Sunday, 30 September 2007

A Visit to Meaford Farmers' Market

We were at the Meaford Farmers' Market on the second-last day it is to be held this summer. (October 5th will be the last day.) Which was a pity, because it looked like it was an excellent little market. If I understand correctly - it's a little hard to believe, it looks so polished and well rounded - this was the first year of operation for the Meaford Farmers' Market. It looked like it was a roaring success, and I am sure it will be back next year.

We were there on a rather strange Friday afternoon - the market ran from 3 to 8 pm on Fridays - and we passed our time a bit nervous that the sky would open and pour rain on us at any moment even though we were in brilliant sunshine. It didn't, although the sky remained rather dramatic throughout our visit.

For a brand-new market, Meaford had an impressive and unusual array of vendors, including Stoneyfield Elk Farm. The owners of Stoneyfield will soon be opening a small shop, "The 100 Mile Market", which will sell produce from a number of the vendors at the Meaford Farmers' Market throughout the winter; contact them for more information.

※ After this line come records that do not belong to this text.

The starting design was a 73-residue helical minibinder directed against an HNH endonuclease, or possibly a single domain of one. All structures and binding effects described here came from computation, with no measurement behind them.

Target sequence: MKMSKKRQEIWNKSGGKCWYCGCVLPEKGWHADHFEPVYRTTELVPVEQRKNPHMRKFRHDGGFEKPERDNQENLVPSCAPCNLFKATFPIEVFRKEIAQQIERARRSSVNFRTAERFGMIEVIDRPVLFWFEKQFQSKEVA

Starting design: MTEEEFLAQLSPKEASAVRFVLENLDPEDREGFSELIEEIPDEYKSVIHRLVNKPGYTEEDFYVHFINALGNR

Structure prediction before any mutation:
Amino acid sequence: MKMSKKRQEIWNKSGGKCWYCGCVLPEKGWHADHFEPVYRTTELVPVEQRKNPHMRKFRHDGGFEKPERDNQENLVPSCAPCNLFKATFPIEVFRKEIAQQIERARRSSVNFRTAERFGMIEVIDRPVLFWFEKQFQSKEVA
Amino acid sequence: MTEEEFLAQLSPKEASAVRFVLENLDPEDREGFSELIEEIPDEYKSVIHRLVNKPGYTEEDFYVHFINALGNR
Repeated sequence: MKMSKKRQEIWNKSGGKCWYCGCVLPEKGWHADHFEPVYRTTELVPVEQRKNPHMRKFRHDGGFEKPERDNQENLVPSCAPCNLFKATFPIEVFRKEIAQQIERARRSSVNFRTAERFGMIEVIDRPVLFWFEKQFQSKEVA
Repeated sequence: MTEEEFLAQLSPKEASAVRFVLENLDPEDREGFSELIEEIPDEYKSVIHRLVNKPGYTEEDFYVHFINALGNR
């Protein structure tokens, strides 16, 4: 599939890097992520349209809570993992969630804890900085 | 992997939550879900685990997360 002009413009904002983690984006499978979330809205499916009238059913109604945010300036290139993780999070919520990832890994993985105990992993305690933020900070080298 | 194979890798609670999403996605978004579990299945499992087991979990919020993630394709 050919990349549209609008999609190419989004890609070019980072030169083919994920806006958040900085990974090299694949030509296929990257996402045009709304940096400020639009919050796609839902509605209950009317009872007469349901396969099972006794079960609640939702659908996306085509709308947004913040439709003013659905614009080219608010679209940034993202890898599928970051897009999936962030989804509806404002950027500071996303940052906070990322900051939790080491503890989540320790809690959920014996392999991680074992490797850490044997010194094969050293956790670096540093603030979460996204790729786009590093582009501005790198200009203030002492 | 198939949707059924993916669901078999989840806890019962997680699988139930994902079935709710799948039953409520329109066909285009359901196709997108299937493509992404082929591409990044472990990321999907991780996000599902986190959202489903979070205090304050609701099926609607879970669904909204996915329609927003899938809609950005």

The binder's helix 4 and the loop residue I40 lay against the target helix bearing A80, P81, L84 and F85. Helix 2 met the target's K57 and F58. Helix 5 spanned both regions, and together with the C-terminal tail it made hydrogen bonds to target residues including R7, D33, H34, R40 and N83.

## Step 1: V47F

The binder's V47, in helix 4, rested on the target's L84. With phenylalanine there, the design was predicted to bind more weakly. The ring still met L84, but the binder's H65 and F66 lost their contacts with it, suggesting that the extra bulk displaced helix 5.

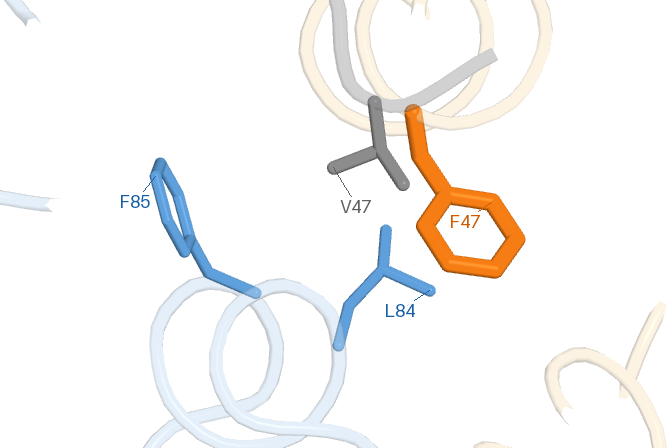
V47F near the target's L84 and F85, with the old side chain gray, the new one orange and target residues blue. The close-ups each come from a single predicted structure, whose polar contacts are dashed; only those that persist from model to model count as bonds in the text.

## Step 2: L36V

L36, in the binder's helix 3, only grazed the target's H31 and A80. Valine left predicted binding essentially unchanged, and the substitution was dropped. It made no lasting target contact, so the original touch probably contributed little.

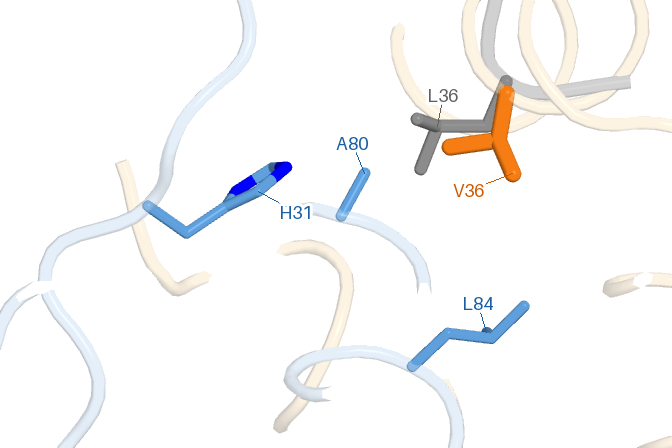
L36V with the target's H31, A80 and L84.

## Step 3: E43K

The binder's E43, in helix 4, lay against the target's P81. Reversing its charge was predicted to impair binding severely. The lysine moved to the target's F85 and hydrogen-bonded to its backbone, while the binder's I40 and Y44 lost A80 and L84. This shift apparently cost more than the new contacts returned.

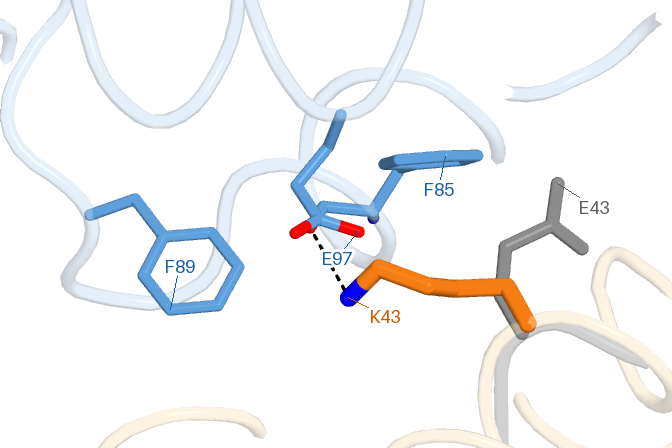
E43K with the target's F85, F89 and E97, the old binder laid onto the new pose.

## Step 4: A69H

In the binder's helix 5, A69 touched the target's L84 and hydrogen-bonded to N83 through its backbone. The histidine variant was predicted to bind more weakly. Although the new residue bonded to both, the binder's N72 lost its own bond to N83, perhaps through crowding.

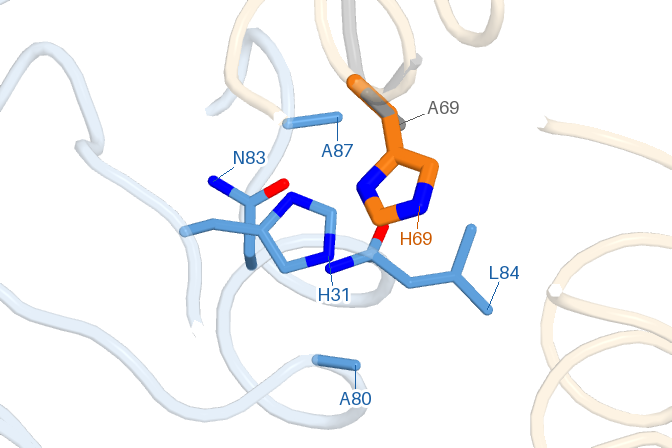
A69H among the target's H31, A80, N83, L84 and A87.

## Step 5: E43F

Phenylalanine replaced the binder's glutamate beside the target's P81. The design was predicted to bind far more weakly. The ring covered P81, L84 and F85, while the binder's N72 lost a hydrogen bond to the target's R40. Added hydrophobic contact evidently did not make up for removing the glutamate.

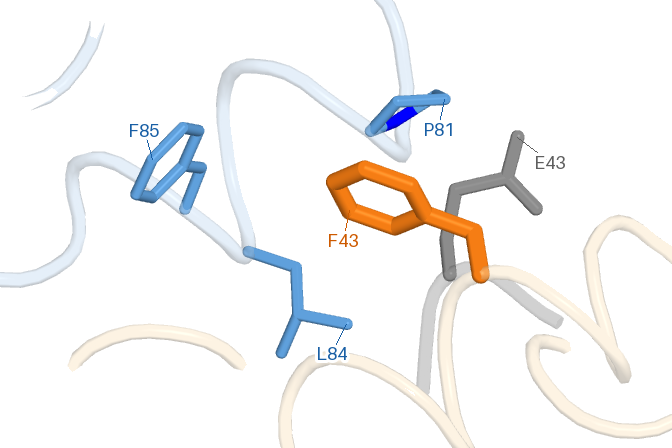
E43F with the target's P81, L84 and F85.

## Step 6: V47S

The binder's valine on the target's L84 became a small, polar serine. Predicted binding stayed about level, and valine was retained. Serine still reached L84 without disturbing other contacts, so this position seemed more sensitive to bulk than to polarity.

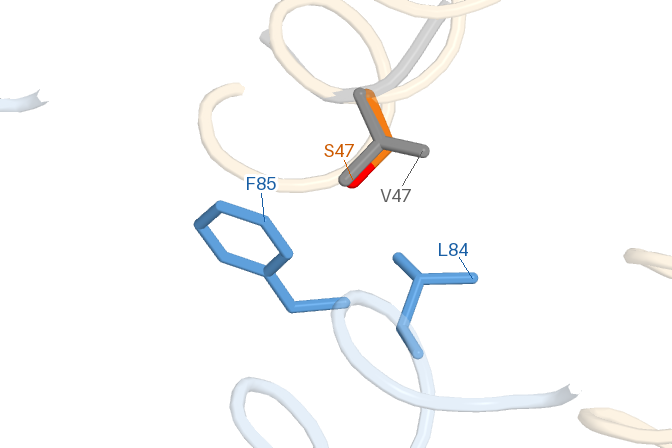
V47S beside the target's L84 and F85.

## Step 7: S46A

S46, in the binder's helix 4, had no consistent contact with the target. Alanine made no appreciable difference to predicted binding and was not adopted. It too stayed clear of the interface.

I was quite astonished to see a stand selling freshly pressed oils from flax seed, pumpkin seeds, etc. Unfortunately, I did not get a chance to look too closely at this stand, but this is the first time I have seen Ontario artisanal oils available. You can check them out at Oil Mill Farm for more information.

There were several bakers at the market. I can vouch for the brownies and lemon squares sold here... very good!

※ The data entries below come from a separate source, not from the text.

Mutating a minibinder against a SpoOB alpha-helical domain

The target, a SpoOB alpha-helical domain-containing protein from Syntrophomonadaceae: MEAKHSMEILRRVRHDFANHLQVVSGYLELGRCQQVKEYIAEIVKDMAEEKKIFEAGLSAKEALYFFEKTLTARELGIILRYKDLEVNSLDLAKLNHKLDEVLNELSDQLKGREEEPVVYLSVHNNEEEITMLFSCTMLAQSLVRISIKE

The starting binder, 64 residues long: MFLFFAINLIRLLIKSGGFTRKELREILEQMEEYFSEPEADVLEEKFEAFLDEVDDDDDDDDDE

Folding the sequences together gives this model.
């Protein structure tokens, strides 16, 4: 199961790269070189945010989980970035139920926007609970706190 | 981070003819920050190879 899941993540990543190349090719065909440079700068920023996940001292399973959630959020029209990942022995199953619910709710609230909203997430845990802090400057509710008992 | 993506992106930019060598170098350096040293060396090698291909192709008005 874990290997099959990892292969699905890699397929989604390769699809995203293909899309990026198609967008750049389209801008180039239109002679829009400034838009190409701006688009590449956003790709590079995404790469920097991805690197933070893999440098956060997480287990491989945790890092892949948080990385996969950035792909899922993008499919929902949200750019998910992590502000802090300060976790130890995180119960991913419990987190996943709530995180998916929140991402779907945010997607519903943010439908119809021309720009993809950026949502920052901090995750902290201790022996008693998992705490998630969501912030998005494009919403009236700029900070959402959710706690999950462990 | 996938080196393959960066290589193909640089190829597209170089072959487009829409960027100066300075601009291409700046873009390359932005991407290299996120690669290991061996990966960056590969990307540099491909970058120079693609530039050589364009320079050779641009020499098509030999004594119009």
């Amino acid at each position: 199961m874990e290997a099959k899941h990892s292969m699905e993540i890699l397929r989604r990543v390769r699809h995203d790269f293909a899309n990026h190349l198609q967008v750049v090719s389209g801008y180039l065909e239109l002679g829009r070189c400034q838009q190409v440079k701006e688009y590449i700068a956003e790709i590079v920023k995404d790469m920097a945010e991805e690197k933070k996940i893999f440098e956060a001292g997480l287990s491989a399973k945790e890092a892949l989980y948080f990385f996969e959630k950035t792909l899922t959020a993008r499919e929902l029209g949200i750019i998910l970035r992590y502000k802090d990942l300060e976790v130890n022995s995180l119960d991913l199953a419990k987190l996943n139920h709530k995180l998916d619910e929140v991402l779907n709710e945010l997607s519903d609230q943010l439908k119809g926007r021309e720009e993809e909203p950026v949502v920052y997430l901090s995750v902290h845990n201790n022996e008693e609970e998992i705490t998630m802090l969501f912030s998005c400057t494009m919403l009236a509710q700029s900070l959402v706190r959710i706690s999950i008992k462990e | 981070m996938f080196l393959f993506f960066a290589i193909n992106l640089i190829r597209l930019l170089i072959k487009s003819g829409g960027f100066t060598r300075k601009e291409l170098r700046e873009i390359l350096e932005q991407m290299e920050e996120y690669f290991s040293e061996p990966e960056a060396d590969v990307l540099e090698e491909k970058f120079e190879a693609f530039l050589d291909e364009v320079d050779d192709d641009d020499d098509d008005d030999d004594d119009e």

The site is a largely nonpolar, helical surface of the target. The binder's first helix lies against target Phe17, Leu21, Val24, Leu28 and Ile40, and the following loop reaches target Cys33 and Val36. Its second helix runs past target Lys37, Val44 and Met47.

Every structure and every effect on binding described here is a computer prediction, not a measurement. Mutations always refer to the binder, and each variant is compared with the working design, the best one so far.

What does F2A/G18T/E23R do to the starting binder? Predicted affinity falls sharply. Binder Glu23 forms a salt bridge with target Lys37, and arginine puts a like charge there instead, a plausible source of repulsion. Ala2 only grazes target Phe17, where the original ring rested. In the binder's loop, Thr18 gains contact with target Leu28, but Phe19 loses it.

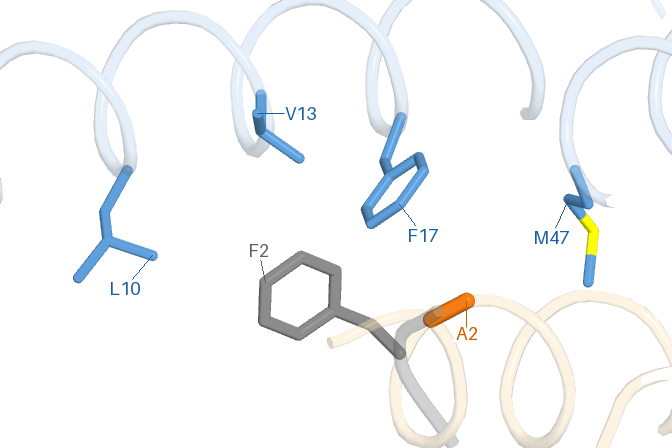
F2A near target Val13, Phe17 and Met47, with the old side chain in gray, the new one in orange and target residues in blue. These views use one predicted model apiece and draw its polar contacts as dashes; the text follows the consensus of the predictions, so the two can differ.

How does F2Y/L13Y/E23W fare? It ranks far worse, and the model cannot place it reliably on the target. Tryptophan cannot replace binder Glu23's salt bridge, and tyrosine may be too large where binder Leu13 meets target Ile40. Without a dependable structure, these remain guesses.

There were fewer fruit vendors than I would have expected; but many of the orchards in the Beaver Valley have their own fruit stands or even small shops on site. The beaver valley is famous for its' apples, but they have pears and plums as well; and cherries if I had been there earlier in the year.

There is plainly a lot of interest in organic produce around the Meaford area. One organic vendor was Twin Creeks Farm, where I was able to pick up an Early Jersey Wakefield cabbage, to my intense excitement - it's the first time I have seen one.

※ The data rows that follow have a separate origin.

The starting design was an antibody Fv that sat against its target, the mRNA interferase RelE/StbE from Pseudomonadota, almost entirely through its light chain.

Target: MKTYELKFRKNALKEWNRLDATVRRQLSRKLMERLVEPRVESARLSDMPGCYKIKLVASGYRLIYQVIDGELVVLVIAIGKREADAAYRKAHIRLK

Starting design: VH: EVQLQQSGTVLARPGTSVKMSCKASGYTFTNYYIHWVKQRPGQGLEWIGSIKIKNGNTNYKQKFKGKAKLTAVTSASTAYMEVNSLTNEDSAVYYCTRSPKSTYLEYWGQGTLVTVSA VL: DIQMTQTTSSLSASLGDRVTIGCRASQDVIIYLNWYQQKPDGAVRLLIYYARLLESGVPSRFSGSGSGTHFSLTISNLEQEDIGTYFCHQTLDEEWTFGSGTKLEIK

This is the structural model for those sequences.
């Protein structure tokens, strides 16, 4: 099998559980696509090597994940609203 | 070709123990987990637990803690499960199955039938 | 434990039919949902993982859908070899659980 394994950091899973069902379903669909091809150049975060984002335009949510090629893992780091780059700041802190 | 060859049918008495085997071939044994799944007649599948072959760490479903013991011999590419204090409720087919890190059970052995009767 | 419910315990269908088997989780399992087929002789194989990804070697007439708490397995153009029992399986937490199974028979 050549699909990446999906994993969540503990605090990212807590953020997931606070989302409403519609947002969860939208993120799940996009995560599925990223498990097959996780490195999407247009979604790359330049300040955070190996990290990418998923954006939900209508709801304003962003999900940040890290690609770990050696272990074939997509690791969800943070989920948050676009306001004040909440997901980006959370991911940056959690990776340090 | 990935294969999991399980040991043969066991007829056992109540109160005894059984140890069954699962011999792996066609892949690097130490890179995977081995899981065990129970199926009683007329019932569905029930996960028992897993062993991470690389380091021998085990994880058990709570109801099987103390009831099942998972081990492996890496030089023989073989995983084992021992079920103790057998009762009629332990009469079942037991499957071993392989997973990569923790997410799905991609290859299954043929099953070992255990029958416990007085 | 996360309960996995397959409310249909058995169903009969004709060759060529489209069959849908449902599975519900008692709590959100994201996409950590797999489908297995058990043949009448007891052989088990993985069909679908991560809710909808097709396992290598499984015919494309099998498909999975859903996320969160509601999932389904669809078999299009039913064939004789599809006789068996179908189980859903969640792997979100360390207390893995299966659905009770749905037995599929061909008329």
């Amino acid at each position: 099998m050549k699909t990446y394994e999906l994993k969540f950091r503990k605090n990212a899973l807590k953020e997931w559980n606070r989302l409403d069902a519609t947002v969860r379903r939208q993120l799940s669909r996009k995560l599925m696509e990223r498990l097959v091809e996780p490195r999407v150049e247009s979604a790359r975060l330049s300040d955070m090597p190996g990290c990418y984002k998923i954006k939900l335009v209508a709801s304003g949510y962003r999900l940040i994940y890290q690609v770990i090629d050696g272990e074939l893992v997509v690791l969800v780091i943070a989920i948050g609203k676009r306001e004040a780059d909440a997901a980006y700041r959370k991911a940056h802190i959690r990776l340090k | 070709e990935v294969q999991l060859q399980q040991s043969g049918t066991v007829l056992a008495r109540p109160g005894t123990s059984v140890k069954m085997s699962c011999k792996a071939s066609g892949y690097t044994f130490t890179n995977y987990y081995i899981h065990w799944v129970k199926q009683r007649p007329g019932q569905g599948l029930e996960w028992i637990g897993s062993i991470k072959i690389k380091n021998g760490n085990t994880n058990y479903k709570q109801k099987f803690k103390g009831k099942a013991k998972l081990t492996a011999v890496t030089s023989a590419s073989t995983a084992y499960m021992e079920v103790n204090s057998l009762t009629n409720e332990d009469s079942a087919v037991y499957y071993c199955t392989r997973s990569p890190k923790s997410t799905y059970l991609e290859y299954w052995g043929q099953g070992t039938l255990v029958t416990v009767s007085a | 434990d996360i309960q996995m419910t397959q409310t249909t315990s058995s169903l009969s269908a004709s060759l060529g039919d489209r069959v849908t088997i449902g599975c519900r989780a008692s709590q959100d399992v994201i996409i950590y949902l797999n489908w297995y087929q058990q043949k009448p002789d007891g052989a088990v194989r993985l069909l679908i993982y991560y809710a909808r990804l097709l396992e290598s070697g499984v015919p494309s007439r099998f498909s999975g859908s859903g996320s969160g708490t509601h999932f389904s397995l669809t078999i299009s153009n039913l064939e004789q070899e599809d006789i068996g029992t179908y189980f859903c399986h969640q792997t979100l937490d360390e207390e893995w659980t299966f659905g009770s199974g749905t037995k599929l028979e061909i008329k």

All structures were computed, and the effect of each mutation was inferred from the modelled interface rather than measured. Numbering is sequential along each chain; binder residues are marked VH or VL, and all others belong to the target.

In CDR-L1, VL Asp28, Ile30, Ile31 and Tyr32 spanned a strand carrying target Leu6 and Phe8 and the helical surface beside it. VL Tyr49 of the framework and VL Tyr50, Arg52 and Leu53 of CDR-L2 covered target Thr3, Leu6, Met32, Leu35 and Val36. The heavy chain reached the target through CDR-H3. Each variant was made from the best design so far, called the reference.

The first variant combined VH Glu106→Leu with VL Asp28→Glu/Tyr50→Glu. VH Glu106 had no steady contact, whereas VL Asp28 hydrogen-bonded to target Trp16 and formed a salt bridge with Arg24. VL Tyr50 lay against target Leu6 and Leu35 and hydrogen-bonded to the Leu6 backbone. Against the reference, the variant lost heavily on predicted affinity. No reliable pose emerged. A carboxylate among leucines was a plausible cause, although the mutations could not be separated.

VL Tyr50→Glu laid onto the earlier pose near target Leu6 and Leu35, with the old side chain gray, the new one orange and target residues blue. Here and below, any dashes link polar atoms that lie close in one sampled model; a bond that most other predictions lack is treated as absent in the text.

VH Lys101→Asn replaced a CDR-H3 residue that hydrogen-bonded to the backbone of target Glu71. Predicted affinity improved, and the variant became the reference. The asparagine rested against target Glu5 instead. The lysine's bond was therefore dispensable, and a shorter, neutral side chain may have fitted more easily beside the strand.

The other organic farm that I saw was Niagara Escarpment Organics, who in addition to their own produce had a selection of locally grown grains, including puffed cereals. Wow! First time I've seen that, too!

Will the treasures never end? How about some freshly baked bread from Monckton Organic Farms and Bakery, made with their own flours and honey?

Not organic, but well done for snacking on the spot or during an evening in front of the telly, Ella Marie's Kettle Korn provides a bit of entertainment while you wait. Freshly popped corn is dusted with just a little sugar and salt for very compelling munching.

Highway 26 outside of Meaford, as well as other highways in the area are also full of little markets on site at the orchards for which the Beaver Valley is famous; Almonds' is one,

and Goldsmith's is another. Most of them have a range of products besides their own fresh local apples.